*Excerpted data*
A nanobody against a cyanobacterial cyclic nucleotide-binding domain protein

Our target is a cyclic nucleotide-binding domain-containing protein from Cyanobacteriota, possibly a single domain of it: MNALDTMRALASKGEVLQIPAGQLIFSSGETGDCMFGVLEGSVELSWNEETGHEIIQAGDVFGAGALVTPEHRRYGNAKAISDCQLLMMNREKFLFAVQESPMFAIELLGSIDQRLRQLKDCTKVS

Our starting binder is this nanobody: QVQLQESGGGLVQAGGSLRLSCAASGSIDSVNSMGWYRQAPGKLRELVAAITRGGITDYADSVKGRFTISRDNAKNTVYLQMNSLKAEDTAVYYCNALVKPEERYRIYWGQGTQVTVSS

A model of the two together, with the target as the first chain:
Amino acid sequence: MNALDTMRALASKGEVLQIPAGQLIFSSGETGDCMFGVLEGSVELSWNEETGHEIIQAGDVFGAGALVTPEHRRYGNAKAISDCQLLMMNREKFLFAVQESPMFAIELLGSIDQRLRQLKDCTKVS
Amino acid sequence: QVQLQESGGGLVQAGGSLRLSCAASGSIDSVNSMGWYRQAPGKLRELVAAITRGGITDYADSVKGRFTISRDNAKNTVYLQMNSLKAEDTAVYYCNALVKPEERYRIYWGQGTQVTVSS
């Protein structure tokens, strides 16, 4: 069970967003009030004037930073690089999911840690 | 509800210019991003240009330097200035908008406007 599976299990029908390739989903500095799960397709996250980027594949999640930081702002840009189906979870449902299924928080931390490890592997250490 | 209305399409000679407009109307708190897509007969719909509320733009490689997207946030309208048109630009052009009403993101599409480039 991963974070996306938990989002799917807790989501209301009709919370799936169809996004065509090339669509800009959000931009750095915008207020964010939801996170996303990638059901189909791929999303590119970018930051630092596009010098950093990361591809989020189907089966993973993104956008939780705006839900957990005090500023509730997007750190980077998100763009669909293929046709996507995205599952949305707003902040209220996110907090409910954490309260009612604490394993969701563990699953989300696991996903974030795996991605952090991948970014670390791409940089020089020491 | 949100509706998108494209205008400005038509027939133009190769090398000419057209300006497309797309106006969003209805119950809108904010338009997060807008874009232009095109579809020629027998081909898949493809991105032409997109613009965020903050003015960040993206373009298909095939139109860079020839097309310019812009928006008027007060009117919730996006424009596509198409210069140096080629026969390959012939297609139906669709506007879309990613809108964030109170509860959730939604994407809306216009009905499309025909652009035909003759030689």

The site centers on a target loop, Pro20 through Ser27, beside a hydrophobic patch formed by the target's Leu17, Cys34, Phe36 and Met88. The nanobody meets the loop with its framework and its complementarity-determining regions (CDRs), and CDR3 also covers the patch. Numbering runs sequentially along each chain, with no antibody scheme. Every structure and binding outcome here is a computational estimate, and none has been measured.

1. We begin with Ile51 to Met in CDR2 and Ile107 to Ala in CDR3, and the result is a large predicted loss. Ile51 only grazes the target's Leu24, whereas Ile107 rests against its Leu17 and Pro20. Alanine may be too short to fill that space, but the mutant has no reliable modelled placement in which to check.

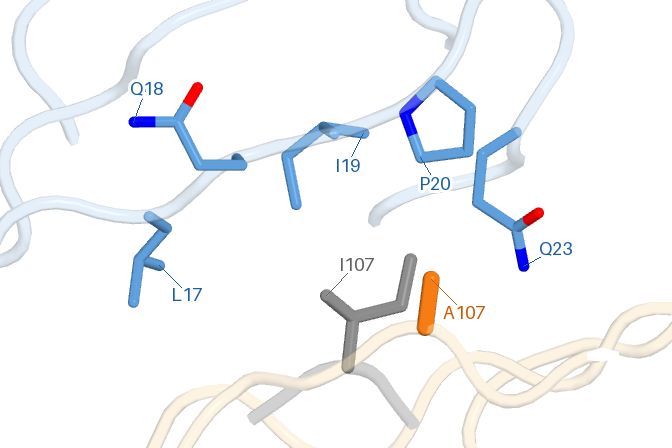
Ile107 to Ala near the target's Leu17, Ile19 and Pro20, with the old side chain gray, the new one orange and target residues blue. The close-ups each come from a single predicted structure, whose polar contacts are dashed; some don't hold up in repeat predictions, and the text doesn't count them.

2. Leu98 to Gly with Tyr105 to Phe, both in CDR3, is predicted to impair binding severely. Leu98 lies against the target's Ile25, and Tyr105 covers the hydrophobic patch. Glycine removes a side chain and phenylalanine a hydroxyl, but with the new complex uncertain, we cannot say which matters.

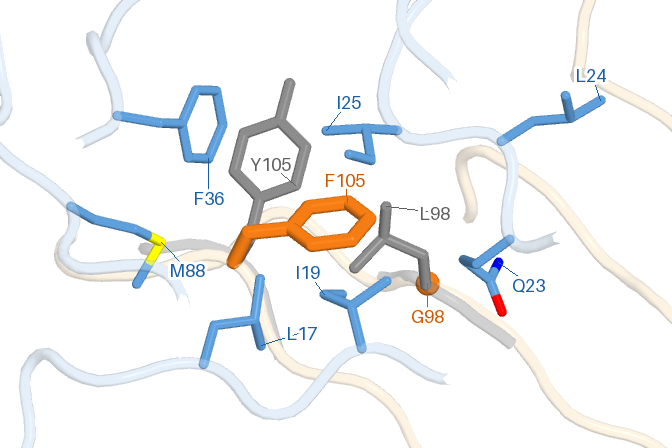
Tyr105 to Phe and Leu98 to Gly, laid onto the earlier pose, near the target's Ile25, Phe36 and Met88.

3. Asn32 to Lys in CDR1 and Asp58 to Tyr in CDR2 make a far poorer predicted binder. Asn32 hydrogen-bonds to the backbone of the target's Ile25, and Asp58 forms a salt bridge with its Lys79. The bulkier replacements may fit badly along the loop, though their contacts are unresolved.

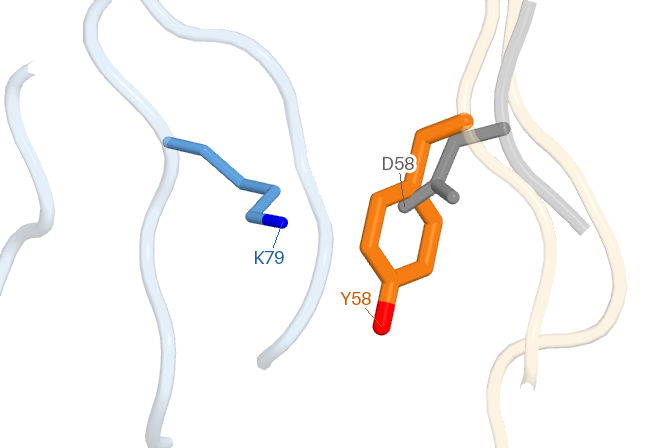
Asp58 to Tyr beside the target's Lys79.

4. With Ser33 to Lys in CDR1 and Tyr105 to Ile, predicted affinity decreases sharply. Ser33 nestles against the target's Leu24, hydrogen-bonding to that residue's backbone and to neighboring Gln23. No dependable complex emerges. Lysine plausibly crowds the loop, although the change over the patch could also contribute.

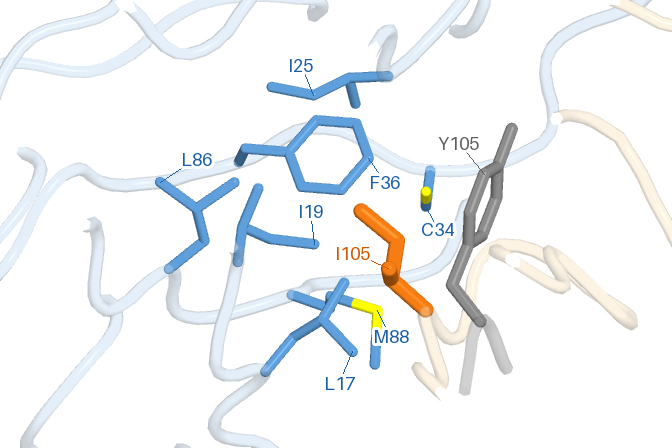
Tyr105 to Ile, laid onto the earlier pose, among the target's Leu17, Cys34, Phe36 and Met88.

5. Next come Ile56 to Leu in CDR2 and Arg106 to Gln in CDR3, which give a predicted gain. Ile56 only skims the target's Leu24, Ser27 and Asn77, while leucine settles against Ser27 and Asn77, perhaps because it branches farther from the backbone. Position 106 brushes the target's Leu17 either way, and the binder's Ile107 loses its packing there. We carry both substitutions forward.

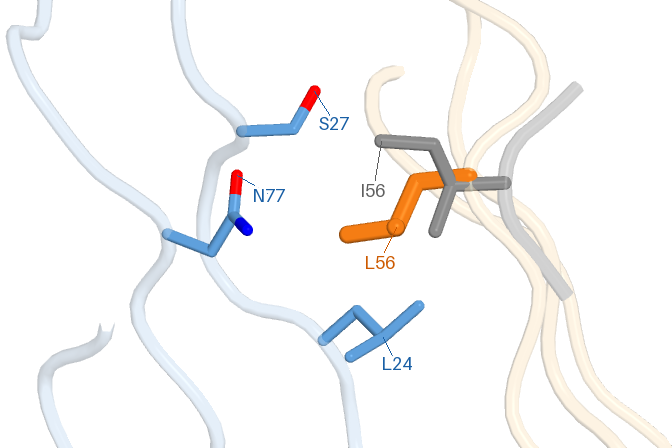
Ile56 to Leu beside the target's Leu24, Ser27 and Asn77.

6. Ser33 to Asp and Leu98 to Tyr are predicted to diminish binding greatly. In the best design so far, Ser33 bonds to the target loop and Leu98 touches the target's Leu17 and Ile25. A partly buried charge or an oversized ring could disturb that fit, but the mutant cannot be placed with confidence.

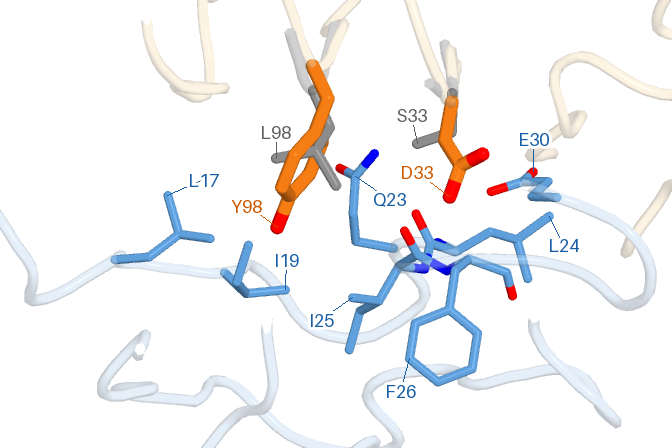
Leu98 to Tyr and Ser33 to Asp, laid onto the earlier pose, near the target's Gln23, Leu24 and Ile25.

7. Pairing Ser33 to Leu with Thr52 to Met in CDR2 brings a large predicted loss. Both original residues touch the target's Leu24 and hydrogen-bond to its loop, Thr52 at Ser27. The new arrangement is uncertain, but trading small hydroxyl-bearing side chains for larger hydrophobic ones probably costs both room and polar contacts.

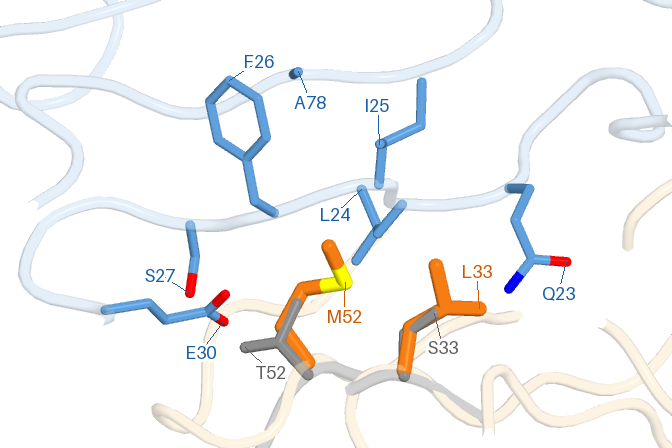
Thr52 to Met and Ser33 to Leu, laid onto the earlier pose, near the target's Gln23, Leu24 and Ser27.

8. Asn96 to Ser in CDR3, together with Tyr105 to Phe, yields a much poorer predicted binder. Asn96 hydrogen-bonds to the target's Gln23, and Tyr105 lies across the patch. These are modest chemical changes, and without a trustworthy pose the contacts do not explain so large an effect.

* * *

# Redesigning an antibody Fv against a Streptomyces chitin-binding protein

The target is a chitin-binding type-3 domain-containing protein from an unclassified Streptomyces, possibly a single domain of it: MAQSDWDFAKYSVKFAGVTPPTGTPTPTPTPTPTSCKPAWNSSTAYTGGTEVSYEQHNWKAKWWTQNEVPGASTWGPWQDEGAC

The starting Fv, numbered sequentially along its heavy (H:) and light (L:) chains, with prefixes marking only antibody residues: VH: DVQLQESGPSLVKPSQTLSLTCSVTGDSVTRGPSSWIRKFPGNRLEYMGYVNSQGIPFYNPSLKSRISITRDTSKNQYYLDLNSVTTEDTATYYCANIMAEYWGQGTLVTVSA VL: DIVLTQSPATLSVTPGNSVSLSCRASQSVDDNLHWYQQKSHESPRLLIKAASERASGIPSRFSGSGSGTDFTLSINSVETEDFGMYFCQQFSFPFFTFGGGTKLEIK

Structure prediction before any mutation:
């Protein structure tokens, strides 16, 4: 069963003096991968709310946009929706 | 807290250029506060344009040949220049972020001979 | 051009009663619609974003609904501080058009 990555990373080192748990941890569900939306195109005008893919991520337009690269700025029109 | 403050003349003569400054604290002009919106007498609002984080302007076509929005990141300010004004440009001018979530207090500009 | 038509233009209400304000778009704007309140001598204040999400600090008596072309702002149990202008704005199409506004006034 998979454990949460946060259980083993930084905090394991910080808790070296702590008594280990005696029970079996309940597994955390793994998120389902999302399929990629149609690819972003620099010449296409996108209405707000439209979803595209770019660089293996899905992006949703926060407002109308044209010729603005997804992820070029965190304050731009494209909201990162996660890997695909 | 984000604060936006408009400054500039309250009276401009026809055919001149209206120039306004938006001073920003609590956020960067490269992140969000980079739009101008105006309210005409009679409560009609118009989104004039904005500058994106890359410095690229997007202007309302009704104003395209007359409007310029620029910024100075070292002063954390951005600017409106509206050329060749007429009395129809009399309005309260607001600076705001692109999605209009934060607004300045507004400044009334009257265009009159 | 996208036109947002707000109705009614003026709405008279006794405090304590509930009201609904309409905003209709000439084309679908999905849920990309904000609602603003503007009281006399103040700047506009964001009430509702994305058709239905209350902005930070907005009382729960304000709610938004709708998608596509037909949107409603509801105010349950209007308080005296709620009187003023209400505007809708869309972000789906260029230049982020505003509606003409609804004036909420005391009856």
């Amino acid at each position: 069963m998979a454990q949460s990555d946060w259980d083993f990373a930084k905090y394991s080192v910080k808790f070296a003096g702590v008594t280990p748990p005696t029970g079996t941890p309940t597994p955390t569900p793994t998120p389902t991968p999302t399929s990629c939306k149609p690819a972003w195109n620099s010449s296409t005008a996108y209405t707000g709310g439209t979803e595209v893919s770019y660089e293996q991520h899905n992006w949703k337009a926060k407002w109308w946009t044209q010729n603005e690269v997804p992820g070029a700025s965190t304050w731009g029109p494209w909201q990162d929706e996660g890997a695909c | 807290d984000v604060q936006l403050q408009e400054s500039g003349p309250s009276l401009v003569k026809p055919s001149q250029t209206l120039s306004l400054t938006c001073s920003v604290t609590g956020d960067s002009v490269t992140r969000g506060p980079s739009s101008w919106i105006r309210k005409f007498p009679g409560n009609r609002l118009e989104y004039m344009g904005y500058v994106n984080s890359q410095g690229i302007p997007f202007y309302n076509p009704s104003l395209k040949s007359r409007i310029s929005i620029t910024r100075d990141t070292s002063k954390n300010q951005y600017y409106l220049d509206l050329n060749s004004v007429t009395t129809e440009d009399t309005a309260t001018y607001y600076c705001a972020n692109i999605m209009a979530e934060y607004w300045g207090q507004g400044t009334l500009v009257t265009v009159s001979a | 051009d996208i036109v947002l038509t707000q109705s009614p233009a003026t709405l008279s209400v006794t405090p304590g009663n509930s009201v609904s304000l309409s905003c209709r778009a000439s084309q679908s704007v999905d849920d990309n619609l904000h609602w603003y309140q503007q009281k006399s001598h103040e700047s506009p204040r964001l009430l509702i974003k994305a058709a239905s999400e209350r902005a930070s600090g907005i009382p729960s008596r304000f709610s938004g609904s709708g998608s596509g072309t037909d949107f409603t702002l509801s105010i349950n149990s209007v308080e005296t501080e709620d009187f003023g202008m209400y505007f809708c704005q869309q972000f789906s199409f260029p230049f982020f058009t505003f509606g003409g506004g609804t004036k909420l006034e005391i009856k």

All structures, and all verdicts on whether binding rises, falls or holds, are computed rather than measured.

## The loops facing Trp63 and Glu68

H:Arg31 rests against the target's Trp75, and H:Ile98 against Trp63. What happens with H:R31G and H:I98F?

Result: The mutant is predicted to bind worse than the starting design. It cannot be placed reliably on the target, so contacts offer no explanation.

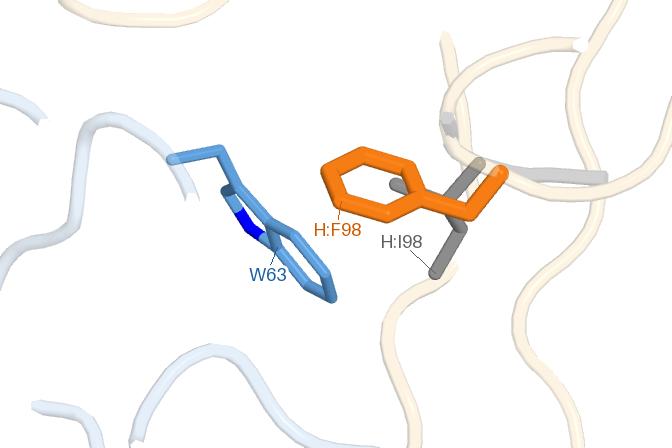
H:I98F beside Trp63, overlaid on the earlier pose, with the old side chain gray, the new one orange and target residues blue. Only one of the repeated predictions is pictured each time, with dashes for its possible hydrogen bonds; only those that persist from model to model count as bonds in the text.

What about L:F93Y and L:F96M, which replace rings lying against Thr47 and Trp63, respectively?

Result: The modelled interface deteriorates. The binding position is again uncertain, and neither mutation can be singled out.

*Task details*
For each line in the material above that contains the string "polar", make a copy.

*Answer section*
Ile107 to Ala near the target's Leu17, Ile19 and Pro20, with the old side chain gray, the new one orange and target residues blue. The close-ups each come from a single predicted structure, whose polar contacts are dashed; some don't hold up in repeat predictions, and the text doesn't count them.
7. Pairing Ser33 to Leu with Thr52 to Met in CDR2 brings a large predicted loss. Both original residues touch the target's Leu24 and hydrogen-bond to its loop, Thr52 at Ser27. The new arrangement is uncertain, but trading small hydroxyl-bearing side chains for larger hydrophobic ones probably costs both room and polar contacts.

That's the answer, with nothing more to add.